No less baroque, in a sense, are the candidates who came in first and second. The front-runner, a provincial schoolteacher named Pedro Castillo, who habitually wears a traditional straw hat, terrifies the business élites and right-wing voters, who see him as openly embracing socialism. Castillo did describe the current political contest as “between rich and poor . . . the master and the slave.” His rival, Keiko Fujimori, is a perennial also-ran. Dubbed a right-wing populist, she is the daughter of the former President Alberto Fujimori, who held office for ten years in the nineties and is currently serving twenty-five years for corruption and crimes against humanity, including two massacres conducted by a military death squad during the government’s battle against the Maoist Shining Path guerrillas. Keiko Fujimori herself recently emerged from her third stint in detention, on charges of laundering money, including from the Brazilian construction giant Odebrecht, to finance her previous Presidential runs. She was released, owing to COVID considerations, and has spent a total of nearly seventeen months in detention thus far. (She has denied the charges and refused to testify in the Odebrecht case, citing bias among the prosecution.) She faces a thirty-year sentence if found guilty; if she is elected, she would be immune from prosecution.

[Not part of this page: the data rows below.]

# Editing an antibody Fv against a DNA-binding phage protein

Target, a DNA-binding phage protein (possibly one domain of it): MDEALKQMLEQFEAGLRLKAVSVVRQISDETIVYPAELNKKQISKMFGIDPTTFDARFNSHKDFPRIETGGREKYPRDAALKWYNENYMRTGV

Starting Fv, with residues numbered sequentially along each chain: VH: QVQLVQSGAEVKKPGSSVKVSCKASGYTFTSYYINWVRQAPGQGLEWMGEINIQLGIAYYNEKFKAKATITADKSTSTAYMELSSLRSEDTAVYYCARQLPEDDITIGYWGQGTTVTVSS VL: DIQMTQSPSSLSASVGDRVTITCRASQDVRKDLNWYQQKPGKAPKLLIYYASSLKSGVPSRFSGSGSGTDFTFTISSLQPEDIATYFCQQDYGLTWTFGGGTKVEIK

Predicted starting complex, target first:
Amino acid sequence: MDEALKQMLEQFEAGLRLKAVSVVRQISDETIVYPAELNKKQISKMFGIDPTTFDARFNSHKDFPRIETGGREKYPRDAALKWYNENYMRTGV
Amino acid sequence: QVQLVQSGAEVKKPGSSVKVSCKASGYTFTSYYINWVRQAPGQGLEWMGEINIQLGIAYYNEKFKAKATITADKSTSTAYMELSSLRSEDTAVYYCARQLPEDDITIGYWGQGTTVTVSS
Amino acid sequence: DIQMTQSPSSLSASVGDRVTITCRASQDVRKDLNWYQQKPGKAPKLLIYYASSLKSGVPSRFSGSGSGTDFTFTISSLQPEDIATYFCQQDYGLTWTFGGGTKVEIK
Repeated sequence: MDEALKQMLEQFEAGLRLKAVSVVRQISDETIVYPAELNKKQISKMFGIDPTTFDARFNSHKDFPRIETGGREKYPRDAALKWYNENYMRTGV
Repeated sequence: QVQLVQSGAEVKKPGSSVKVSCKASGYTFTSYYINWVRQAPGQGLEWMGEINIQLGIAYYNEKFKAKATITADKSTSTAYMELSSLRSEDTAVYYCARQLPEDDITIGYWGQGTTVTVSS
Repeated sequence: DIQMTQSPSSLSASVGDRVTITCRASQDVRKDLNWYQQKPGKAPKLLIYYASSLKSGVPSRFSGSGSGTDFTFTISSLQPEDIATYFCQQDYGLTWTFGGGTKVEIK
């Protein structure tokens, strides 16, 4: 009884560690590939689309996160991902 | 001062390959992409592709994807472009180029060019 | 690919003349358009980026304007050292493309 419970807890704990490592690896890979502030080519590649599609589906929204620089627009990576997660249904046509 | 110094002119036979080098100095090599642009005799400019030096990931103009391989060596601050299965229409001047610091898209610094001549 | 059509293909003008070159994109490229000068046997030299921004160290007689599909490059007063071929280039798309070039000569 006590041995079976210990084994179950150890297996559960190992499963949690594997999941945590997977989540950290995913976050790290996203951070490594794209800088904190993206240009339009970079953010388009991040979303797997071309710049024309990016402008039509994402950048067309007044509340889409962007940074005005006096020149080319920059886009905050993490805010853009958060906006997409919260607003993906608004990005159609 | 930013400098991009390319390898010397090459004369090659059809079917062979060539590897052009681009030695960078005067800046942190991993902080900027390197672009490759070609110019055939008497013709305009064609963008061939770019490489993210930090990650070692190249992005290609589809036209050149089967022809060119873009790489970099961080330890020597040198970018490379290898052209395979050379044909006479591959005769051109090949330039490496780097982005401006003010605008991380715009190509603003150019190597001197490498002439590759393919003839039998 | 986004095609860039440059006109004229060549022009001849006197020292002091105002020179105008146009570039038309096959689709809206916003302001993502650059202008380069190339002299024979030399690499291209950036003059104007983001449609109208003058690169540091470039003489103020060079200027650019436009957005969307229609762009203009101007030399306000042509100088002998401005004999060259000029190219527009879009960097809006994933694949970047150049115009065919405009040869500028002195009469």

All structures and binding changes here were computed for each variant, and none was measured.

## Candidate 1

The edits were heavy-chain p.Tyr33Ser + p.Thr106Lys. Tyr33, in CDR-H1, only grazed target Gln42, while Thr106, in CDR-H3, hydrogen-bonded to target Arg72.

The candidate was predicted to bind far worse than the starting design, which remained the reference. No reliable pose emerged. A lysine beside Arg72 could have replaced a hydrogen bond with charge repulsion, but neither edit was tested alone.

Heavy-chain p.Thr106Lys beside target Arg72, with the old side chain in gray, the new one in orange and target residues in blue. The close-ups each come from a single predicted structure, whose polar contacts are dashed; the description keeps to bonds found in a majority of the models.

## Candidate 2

Gustavo Gorriti, one of Peru’s top investigative journalists, who was kidnapped in 1992, a crime for which Alberto Fujimori was found responsible, is known as a cool-headed man. But he confessed to feeling shaken by the current impasse. “I’d hoped that by now we’d be heading toward a healthier society,” Gorriti said. “Of course, we must never abandon faith in the possibility of finding a path forward, but this is profoundly depressing.”

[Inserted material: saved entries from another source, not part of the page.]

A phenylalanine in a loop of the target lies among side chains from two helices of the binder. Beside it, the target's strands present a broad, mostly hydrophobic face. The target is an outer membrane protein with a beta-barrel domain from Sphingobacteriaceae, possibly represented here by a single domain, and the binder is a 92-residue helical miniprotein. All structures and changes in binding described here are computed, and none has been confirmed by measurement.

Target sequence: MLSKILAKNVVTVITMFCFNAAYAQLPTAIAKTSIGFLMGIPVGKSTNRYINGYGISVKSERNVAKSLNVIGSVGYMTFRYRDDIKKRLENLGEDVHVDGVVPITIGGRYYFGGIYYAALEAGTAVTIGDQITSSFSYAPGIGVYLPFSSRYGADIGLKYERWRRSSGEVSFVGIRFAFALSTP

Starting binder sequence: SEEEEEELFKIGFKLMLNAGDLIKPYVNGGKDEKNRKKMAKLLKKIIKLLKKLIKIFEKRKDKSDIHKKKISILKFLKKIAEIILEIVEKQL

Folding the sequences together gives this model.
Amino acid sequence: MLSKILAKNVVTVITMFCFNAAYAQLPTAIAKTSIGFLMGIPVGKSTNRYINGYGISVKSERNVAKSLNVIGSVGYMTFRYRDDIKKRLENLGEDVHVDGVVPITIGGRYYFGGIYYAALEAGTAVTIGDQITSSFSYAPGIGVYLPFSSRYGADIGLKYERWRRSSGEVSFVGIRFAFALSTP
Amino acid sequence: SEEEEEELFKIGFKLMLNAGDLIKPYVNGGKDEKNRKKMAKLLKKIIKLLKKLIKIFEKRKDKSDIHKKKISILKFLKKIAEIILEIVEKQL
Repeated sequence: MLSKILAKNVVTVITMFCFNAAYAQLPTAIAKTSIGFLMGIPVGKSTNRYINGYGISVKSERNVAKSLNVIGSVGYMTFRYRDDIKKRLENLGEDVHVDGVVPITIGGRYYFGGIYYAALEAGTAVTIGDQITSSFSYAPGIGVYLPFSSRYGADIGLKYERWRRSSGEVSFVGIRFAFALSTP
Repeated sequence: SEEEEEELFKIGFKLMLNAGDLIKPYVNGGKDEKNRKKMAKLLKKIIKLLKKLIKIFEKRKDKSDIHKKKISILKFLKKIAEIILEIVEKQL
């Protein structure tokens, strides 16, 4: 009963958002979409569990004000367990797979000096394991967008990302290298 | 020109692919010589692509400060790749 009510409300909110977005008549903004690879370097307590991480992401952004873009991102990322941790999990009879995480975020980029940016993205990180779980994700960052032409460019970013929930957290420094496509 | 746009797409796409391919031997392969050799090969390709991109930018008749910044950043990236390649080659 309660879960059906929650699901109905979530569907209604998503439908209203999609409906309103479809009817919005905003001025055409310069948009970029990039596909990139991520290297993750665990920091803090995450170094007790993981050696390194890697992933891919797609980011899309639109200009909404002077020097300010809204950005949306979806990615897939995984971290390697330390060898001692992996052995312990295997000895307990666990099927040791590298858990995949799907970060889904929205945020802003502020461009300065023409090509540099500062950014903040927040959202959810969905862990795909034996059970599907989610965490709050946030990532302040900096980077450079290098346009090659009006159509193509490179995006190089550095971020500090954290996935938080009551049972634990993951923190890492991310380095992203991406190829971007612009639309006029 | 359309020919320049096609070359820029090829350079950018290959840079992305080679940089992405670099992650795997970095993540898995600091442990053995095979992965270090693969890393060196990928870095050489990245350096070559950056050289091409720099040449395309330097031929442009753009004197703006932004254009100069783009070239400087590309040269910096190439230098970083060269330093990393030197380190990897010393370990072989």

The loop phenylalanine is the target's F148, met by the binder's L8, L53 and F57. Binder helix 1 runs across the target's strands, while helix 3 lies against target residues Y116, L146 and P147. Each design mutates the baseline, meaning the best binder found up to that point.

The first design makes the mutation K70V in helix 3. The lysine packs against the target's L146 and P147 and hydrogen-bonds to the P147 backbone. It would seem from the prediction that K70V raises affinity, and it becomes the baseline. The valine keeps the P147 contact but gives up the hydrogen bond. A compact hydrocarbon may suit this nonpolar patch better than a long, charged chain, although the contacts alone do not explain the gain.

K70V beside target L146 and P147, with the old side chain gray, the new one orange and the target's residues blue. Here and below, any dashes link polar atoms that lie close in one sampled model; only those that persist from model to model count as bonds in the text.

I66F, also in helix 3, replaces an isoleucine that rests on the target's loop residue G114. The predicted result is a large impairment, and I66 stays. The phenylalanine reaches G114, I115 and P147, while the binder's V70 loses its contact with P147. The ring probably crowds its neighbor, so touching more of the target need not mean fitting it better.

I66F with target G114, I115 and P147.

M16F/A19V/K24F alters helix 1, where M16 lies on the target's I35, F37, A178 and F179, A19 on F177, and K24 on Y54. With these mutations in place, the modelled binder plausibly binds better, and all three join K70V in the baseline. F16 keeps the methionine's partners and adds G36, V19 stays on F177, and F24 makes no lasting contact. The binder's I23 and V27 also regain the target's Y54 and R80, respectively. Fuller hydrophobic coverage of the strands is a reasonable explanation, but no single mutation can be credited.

The candidates are waging a media war that reflects the polarized nature of the race. “Think of the Future of Your Children: No to Communism,” anti-Castillo billboards read in Lima, while a banner headline on the front page of the conservative tabloid Correo noted that, in one speech, Castillo had uttered the communist-sounding word “pueblo”— the people— forty-four times. Opponents accuse him of wanting to do in Peru what Chávez did in Venezuela. Even Mario Vargas Llosa, the conservative Peruvian novelist, who ran for President in 1990 and lost to Alberto Fujimori, and who fiercely opposed Keiko Fujimori’s previous bids, warned that Peru “faces an abyss” and urged his countrymen to vote for her now as “the lesser of two evils.”